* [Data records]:

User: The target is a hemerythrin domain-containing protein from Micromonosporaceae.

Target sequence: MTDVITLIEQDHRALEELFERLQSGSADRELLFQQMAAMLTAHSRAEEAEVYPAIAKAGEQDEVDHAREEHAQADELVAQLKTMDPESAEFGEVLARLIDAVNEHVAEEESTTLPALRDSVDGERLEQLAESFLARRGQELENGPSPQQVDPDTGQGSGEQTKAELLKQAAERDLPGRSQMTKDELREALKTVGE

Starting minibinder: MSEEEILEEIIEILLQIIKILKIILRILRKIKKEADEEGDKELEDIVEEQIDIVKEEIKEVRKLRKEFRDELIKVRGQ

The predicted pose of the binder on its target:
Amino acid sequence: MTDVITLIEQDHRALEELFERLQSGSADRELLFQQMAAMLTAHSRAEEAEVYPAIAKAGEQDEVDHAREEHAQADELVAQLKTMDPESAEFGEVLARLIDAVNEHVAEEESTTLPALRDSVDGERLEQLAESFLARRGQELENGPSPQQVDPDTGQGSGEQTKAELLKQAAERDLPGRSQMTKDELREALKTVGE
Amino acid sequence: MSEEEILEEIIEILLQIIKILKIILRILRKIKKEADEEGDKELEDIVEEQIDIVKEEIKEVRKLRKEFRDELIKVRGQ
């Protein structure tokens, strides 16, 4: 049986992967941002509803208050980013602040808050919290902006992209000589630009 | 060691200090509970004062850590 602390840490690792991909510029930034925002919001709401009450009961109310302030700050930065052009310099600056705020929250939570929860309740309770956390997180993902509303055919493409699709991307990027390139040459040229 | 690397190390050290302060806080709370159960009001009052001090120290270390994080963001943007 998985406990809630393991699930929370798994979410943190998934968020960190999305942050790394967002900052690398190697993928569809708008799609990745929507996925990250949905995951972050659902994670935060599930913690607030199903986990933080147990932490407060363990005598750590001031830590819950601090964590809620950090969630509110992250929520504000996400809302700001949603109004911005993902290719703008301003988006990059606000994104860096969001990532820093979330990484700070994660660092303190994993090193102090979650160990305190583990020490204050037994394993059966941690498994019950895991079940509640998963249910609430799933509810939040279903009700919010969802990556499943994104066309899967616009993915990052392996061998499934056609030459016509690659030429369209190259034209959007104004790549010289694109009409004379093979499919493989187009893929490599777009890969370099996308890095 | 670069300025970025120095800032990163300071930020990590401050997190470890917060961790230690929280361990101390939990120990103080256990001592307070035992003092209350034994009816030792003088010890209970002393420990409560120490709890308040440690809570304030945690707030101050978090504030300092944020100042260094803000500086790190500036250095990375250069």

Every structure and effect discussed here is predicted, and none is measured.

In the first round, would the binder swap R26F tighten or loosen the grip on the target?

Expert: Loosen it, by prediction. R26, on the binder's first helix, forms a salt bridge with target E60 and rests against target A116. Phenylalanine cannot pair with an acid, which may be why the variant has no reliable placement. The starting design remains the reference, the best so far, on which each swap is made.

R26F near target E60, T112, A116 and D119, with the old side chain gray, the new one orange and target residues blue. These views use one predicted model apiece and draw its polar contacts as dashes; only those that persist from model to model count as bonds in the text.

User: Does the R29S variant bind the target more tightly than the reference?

* [What to do]: Please output the records once more, exactly as they were written.

* [Solution to this problem]:
User: The target is a hemerythrin domain-containing protein from Micromonosporaceae.

Target sequence: MTDVITLIEQDHRALEELFERLQSGSADRELLFQQMAAMLTAHSRAEEAEVYPAIAKAGEQDEVDHAREEHAQADELVAQLKTMDPESAEFGEVLARLIDAVNEHVAEEESTTLPALRDSVDGERLEQLAESFLARRGQELENGPSPQQVDPDTGQGSGEQTKAELLKQAAERDLPGRSQMTKDELREALKTVGE

Starting minibinder: MSEEEILEEIIEILLQIIKILKIILRILRKIKKEADEEGDKELEDIVEEQIDIVKEEIKEVRKLRKEFRDELIKVRGQ

The predicted pose of the binder on its target:
Amino acid sequence: MTDVITLIEQDHRALEELFERLQSGSADRELLFQQMAAMLTAHSRAEEAEVYPAIAKAGEQDEVDHAREEHAQADELVAQLKTMDPESAEFGEVLARLIDAVNEHVAEEESTTLPALRDSVDGERLEQLAESFLARRGQELENGPSPQQVDPDTGQGSGEQTKAELLKQAAERDLPGRSQMTKDELREALKTVGE
Amino acid sequence: MSEEEILEEIIEILLQIIKILKIILRILRKIKKEADEEGDKELEDIVEEQIDIVKEEIKEVRKLRKEFRDELIKVRGQ
């Protein structure tokens, strides 16, 4: 049986992967941002509803208050980013602040808050919290902006992209000589630009 | 060691200090509970004062850590 602390840490690792991909510029930034925002919001709401009450009961109310302030700050930065052009310099600056705020929250939570929860309740309770956390997180993902509303055919493409699709991307990027390139040459040229 | 690397190390050290302060806080709370159960009001009052001090120290270390994080963001943007 998985406990809630393991699930929370798994979410943190998934968020960190999305942050790394967002900052690398190697993928569809708008799609990745929507996925990250949905995951972050659902994670935060599930913690607030199903986990933080147990932490407060363990005598750590001031830590819950601090964590809620950090969630509110992250929520504000996400809302700001949603109004911005993902290719703008301003988006990059606000994104860096969001990532820093979330990484700070994660660092303190994993090193102090979650160990305190583990020490204050037994394993059966941690498994019950895991079940509640998963249910609430799933509810939040279903009700919010969802990556499943994104066309899967616009993915990052392996061998499934056609030459016509690659030429369209190259034209959007104004790549010289694109009409004379093979499919493989187009893929490599777009890969370099996308890095 | 670069300025970025120095800032990163300071930020990590401050997190470890917060961790230690929280361990101390939990120990103080256990001592307070035992003092209350034994009816030792003088010890209970002393420990409560120490709890308040440690809570304030945690707030101050978090504030300092944020100042260094803000500086790190500036250095990375250069």

Every structure and effect discussed here is predicted, and none is measured.

In the first round, would the binder swap R26F tighten or loosen the grip on the target?

Expert: Loosen it, by prediction. R26, on the binder's first helix, forms a salt bridge with target E60 and rests against target A116. Phenylalanine cannot pair with an acid, which may be why the variant has no reliable placement. The starting design remains the reference, the best so far, on which each swap is made.

R26F near target E60, T112, A116 and D119, with the old side chain gray, the new one orange and target residues blue. These views use one predicted model apiece and draw its polar contacts as dashes; only those that persist from model to model count as bonds in the text.

User: Does the R29S variant bind the target more tightly than the reference?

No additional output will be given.